Effects of glutathione on waterlogging-induced damage in sesame crop

Sesame (Sesamum indicum) is an important oil crop, occupying the seventh position in the edible oil industry; however, it is relatively sensitive to waterlogging (WL) stress. Reduced glutathione (GSH) is known to have mitigating effects against various abiotic stresses in plants; however, its exploration to improve WL tolerance in sesame is still elusive. In this study, we investigated the multiple effects of exogenously applied GSH in sesame plants subjected to WL for 3 days. Our results showed improvement in growth and biomass production of GSH-sprayed waterlogged sesame when compared with WL-stressed counterpart alone. The improved performance of GSH-sprayed WL-stressed plants was supported by the increased leaf area, the levels of photosynthetic pigments and gas exchange attributes, and chlorophyll fluorescence parameters. Exogenous GSH treatment significantly increased the levels of total soluble sugars and total free amino acids in the leaves of sesame plants for the improvement of water balance under WL conditions.
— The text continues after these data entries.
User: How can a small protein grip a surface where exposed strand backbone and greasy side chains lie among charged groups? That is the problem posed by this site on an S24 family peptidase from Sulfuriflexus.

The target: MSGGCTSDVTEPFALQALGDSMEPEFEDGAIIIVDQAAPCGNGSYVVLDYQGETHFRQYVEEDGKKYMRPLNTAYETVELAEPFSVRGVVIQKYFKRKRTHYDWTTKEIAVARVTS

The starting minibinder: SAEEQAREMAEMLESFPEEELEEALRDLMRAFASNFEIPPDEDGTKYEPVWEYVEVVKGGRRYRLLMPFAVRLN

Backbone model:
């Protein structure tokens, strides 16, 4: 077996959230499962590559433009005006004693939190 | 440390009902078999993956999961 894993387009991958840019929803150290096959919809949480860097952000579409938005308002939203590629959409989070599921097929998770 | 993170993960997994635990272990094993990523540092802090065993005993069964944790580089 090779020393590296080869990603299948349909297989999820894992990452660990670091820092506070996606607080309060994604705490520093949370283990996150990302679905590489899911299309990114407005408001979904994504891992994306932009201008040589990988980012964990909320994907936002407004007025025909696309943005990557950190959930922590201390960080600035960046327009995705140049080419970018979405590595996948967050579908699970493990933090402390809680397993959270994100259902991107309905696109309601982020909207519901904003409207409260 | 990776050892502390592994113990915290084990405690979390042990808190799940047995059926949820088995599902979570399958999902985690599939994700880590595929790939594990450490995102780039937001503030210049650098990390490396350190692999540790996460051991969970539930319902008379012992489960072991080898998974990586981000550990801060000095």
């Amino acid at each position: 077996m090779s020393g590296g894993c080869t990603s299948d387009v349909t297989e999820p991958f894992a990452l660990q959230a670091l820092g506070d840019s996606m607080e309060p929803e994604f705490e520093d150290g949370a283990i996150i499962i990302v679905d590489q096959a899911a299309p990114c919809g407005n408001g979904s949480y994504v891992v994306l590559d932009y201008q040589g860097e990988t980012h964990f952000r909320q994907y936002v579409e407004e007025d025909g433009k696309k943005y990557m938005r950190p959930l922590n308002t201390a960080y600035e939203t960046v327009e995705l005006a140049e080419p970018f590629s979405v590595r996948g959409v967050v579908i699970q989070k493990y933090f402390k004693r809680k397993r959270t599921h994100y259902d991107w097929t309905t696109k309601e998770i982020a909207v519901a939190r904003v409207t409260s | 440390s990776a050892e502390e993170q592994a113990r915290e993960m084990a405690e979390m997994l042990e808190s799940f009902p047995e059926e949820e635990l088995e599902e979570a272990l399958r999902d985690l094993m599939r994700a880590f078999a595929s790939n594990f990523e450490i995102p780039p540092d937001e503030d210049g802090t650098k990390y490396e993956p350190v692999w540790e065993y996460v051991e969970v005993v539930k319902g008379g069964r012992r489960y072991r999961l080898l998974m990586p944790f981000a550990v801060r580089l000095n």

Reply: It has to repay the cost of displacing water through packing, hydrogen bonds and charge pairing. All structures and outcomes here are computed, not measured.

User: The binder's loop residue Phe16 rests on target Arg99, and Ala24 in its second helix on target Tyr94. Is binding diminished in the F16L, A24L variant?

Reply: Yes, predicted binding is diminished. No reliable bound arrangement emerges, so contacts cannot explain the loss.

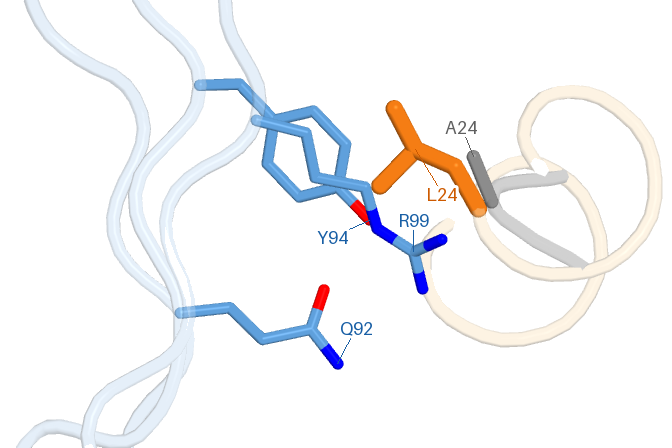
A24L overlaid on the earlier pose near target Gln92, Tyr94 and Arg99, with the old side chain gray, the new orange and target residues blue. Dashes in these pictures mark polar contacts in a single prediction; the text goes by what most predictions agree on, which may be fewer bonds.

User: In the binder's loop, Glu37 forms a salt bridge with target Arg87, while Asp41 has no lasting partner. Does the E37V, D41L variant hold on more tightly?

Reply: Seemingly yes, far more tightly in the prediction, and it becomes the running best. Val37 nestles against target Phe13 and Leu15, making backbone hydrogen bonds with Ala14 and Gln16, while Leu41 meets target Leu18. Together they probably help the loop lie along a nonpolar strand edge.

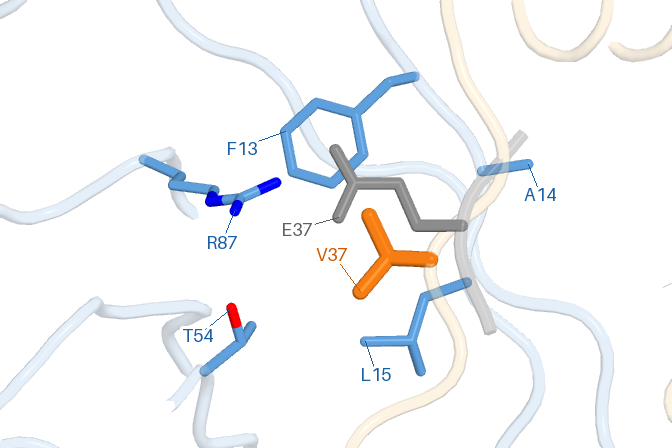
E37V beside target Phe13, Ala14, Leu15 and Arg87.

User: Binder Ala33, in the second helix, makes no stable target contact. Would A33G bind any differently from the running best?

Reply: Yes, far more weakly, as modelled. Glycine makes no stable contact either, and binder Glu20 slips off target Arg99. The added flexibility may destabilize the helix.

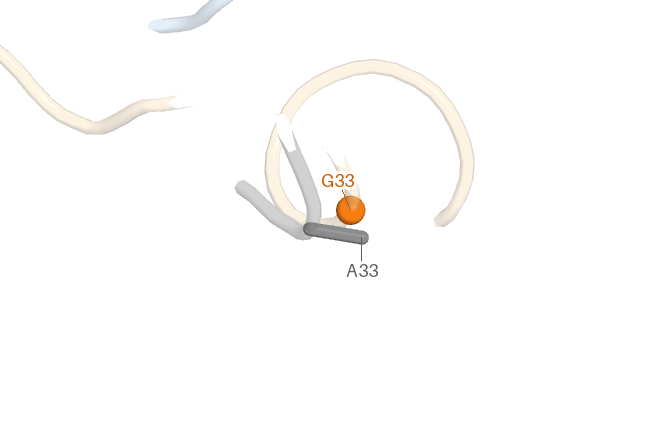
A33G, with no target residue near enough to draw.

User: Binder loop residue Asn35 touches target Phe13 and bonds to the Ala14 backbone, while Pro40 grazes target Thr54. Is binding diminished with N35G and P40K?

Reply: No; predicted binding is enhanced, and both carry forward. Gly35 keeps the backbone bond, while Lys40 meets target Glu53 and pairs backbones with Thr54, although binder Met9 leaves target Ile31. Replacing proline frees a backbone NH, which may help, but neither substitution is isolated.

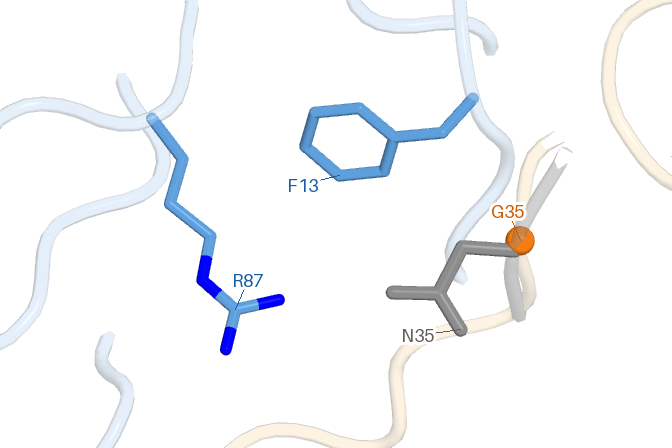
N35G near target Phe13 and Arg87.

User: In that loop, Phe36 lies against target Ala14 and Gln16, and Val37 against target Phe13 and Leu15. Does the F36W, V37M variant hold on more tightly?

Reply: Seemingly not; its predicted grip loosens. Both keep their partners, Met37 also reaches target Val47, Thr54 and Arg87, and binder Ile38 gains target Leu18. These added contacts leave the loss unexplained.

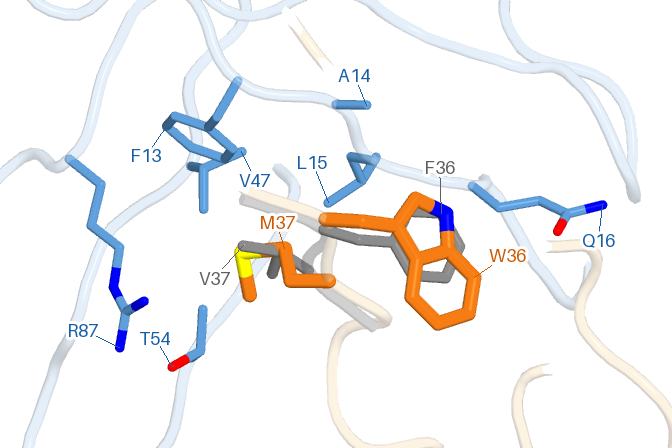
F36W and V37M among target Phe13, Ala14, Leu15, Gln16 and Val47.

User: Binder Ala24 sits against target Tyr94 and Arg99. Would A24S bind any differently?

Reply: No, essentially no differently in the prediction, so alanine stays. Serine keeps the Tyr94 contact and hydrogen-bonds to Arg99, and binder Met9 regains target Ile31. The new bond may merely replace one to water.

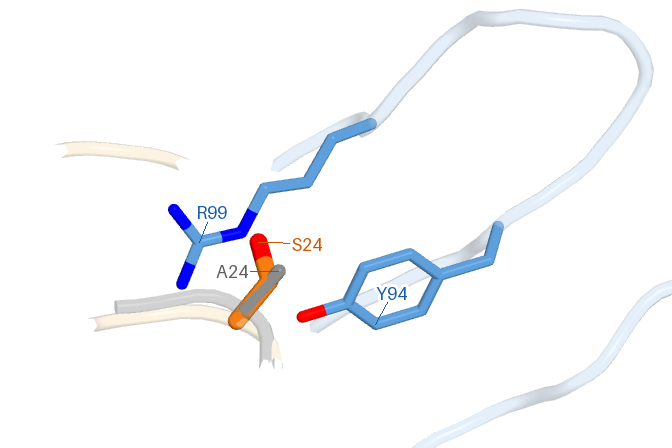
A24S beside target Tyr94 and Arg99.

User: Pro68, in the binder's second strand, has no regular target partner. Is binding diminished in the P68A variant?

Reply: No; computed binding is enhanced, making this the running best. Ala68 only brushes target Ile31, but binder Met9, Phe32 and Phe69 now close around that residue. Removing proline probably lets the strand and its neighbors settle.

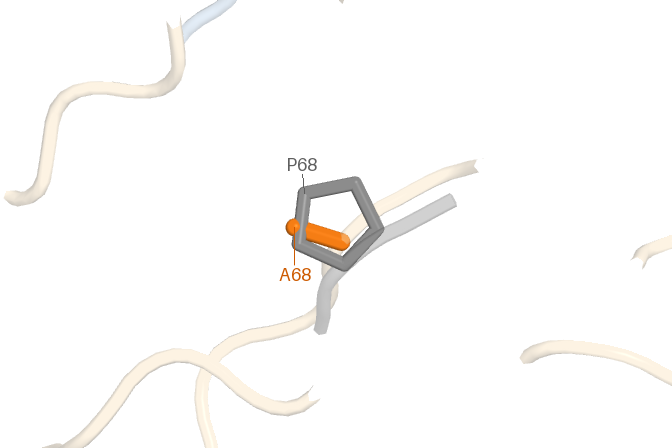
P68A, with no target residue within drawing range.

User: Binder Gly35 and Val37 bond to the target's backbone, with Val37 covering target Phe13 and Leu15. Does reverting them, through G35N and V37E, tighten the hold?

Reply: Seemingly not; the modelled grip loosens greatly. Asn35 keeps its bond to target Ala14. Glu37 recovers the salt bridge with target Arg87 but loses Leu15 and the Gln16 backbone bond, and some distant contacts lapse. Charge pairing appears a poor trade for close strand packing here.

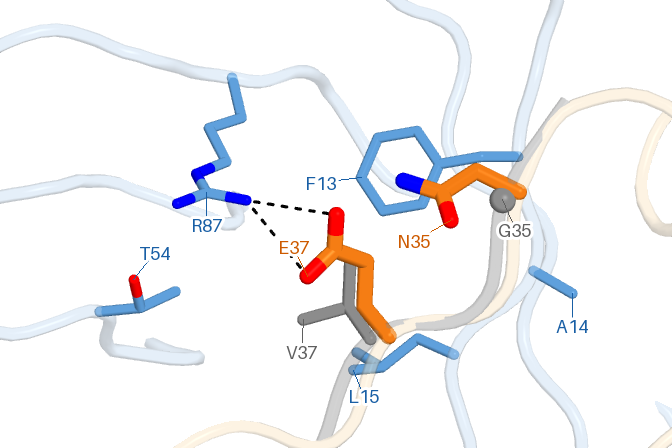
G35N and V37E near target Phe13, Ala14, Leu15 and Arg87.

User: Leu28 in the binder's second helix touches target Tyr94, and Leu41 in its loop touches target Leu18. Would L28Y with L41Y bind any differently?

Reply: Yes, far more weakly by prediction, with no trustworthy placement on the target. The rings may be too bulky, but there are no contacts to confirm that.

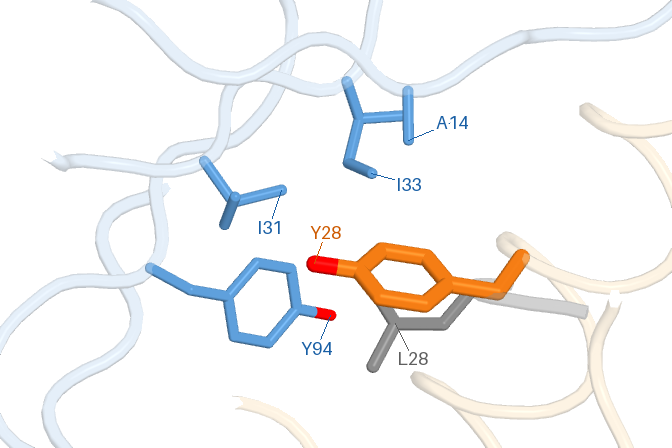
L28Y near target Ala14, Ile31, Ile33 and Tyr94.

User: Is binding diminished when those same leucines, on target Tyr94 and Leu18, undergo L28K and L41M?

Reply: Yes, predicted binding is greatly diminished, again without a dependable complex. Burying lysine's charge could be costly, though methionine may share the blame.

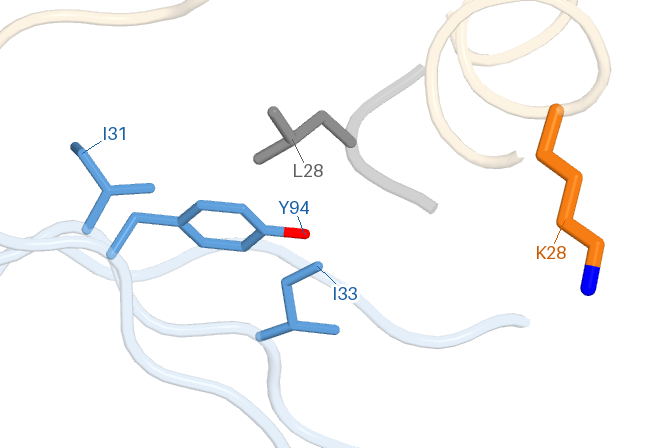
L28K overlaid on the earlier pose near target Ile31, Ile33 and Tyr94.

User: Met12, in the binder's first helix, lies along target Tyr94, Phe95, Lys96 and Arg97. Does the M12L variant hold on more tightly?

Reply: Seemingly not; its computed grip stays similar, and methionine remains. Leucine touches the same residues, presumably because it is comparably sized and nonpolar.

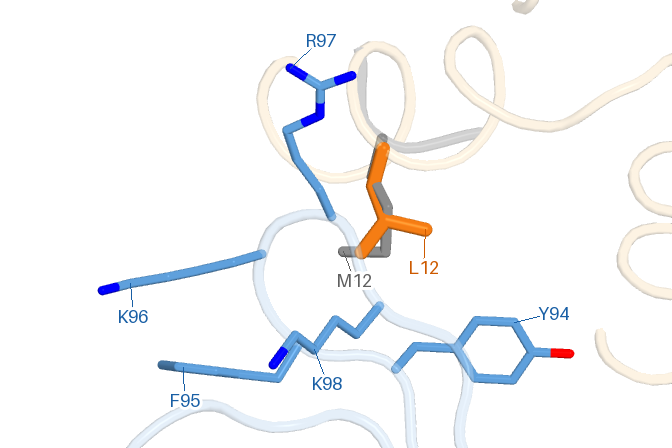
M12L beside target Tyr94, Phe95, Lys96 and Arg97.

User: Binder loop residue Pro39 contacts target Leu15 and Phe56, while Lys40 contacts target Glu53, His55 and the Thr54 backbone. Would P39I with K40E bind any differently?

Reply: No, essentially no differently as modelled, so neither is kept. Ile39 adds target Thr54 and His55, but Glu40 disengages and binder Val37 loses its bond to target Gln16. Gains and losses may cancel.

Accumulations of superoxide and hydrogen peroxide, enhancement of malondialdehyde level, and electrolyte leakage in sesame leaves indicated evident oxidative damage induced by WL. On the other hand, exogenous GSH application diminished oxidative stress by enhancing the activities of catalase, ascorbate peroxidase, peroxidase, glutathione peroxidase, and glutathione S-transferase, as well as total flavonoid and GSH levels in the leaf tissues. Furthermore, GSH supplementation to WL plants increased the transcript levels of numerous antioxidant defense-related genes, such as SiCAT1, SiCATX1, SiAPX3, SiPOD40, SiPOD44, SiGPX4, SiPHGPX1, SiGSTU23, and SiGSTU25 in shoots, corresponding to enhanced activities of respective antioxidant enzymes. Our results highlight the potential roles of GSH in modulating adaptive mechanisms of sesame plants for reduction of WL-induced damage, and this GSH-mediated effective strategy could be implemented at the field level to sustain sesame production under WL conditions. •Waterlogging (WL) impeded the growth and survivability of sesame plants.•Reduced glutathione (GSH) improved photosynthetic efficiency and biomass of sesame under WL.•GSH reduced reactive oxygen species accumulation and membrane damage in waterlogged sesame.•GSH increased total soluble sugar and free amino acid contents in sesame under WL.•GSH potentiated antioxidant defense responses to alleviate WL-induced adverse effects in sesame.